Lakes and streams across Central Texas are starting to get back to normal levels, but just because your eyes tell you things are ready doesn’t mean parks and ramps will be opening up for recreation.

Lake officials from the local to the district levels have gotten calls reminding them that from May through mid-June, boaters, campers, anglers, and others have been shut out of many areas that are normally teeming with folks this time of year, but the approach to reopening these areas is based on caution.

Corps of Engineers officials from the Fort Worth district office have directed site managers to begin assessing damages from flooding and wind – including electrical and road inspections, structural damage to facilities, piles of debris, and other issues. Only after those matters are settled will parks and ramps start reopening.

One official said the reason roads have to remain closed for so long is to allow the base materials to dry. Typically, that means we’ll need about 3 weeks of dry weather to allow the roads to stabilize in areas that had prolonged inundated roads and ramps.

But late last week, some good news came out: Barring any unusually heavy rainfall, Lake Waco’s Speegleville Park should reopen this week (Thursday) and Airport Beach shelter and boat ramp is slated for reopening on July 1. Airport campground’s projected reopening is Aug. 1, and there’s no word on when other parks and ramps will open.

All those dates are, of course, tentative, and could change depending on weather, degree of damage, and other factors. If you’re too itchy to wait for those spots to open up, Aquilla’s ramps are all open for business.

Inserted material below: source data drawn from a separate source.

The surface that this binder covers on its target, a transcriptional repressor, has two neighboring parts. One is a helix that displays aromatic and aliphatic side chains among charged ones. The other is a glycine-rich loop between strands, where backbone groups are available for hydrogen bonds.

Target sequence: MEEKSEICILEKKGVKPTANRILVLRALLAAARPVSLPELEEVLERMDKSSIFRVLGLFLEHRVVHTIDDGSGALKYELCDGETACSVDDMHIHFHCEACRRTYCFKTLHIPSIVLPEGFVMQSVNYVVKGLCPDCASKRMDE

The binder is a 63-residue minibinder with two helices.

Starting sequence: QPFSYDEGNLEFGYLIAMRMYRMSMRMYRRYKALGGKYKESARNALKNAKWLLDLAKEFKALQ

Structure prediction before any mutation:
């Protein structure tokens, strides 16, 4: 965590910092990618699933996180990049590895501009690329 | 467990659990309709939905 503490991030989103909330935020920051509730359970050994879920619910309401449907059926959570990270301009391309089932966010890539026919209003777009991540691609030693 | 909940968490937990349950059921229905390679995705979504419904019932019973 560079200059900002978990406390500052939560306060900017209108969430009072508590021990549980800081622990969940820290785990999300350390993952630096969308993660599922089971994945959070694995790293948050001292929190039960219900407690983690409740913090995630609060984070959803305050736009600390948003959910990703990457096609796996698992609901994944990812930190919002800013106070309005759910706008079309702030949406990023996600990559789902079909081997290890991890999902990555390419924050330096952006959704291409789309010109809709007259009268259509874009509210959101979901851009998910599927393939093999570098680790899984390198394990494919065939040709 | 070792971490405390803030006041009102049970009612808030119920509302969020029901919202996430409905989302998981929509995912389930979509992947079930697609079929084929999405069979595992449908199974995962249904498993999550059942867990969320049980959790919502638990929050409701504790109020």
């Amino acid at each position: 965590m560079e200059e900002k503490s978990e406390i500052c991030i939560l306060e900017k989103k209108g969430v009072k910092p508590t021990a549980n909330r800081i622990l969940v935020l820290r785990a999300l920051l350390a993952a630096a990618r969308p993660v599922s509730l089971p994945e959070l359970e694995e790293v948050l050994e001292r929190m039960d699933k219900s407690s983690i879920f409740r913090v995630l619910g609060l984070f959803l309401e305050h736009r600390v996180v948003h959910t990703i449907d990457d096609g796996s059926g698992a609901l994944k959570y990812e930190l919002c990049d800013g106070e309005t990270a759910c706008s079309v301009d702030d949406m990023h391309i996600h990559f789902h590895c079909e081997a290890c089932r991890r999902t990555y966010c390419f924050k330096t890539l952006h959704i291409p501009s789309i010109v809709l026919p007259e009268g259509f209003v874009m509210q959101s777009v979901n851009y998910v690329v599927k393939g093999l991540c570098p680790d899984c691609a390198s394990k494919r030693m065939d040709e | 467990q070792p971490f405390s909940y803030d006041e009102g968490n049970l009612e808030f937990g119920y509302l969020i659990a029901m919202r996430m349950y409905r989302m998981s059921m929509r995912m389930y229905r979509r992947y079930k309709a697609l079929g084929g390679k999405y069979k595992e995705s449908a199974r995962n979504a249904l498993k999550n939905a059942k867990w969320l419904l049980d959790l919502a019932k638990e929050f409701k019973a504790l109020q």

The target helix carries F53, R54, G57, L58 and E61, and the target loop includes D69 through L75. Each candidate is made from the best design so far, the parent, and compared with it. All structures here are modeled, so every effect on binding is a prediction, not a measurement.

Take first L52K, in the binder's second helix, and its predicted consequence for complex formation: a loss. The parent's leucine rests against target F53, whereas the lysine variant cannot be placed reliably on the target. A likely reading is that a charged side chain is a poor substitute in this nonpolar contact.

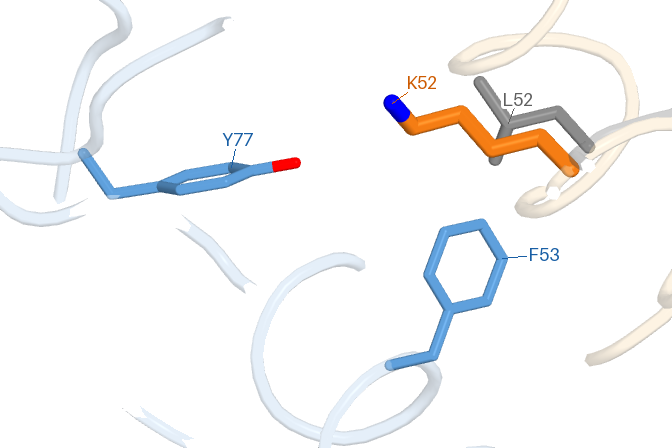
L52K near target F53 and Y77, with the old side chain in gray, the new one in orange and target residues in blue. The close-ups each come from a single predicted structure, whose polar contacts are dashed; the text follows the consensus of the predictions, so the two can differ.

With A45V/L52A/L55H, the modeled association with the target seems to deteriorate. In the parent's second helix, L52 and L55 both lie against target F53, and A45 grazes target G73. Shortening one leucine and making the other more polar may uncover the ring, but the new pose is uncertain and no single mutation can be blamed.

There are still plenty of folks out there fishing, both from boats and shorelines, and Lake Waco angler Keith Rodriguez (Fish On Texas!) says the bite is strong early in the mornings and evenings, right before dark.

“Shad and ghost minnows have been along the banks really heavy right around sunrise,” he said. “You can catch decent-sized pan-frying channel and blue cats before it gets too hot.” He added that hybrids are biting well. “If you can get your bait out deep enough, you might land a good-sized hybrid or two. With the weather being hot, they’ll tend to stay deep where the water is colder unless they’re chasing bait fish with the whites,” he said.

Catfishing legend Danny King ( says the catfish spawn is on, and fish are catchable if you can find the beds. “They’re holding in tight places like rocks, brush piles, and mud bank holes, and you’ve got to almost hit them in the head with your bait to get a bite.”

King says plenty of undersized cats are feeding strong. “The 8 to 10 inchers are everywhere and they’ll eat up your bait fast,” he said, “but getting a bigger one is trickier. The spawning fish are staying put, but they’ll protect their nest of eggs aggressively if you can find them. Most of the nests are in roughly 6 to 10 feet of water.”

King doesn’t fish during the spawn to help ensure more fish in the future, but after the spawn, he’ll start chumming and hauling them in again.

Casting a wide net

If you consider the cost of fishing gear, live bait, fuel, and other fishing-related expenses, a skillet of “free” fish that you caught earlier in the day might actually have cost more money than if you had bought it from the store.

But of course the satisfaction of catching your own, teamed with the excellent quality of freshly-caught fish, makes it worth the expense. One way you can offset some of your fishing expenses is by catching your own live bait.

There are a number of options out there, and the advantage of catching your own bait isn’t just a matter of economics. In addition to saving money, you’re also netting the bait fish that game fish feed on daily. In other words, you’re giving them what they’re used to eating.

For me, a cast net is the go-to for loading up a bucket with bait. These are circular nets attached to a hand line with weights along the circle’s outer edge. When the net is thrown, it opens up, hits the water and sinks, and then is cinched up by the weights when the hand line is pulled, trapping fish inside. These nets vary in diameter, and some of the bigger sizes take more energy to throw.

It takes practice to throw one correctly, but there are enough instructional videos online that it shouldn’t take the average person long to develop the skills needed. One of the drawbacks with cast nets is that any underwater debris can hang in the netting, and even though I’ve never lost a net to a rock or submerged timber, I have had to get into the water to extract my net a few times – not to mention doing repairs afterward.

Seines are another effective device for catching bait. These are long nets with weighted bottoms and floats on top. Usually, a stick or pole is attached at each end for better control. The net is taken into the water and drug through vertically, with weights being pulled along the bottom. Trapped fish are then corralled to shore.

These typically require two people to operate, although I once saw a guy hammer one end into the ground and sweep the other end around to shore. He did get back to shore with some bait. Another thing about a seine is that they require you get into the water, so chest waders are a good idea to have handy unless you don’t mind being wet.

There are other bait-catchers on the market, like traps, but for my money, the cast net and seine are the quickest and most effective ways to fill your bait box.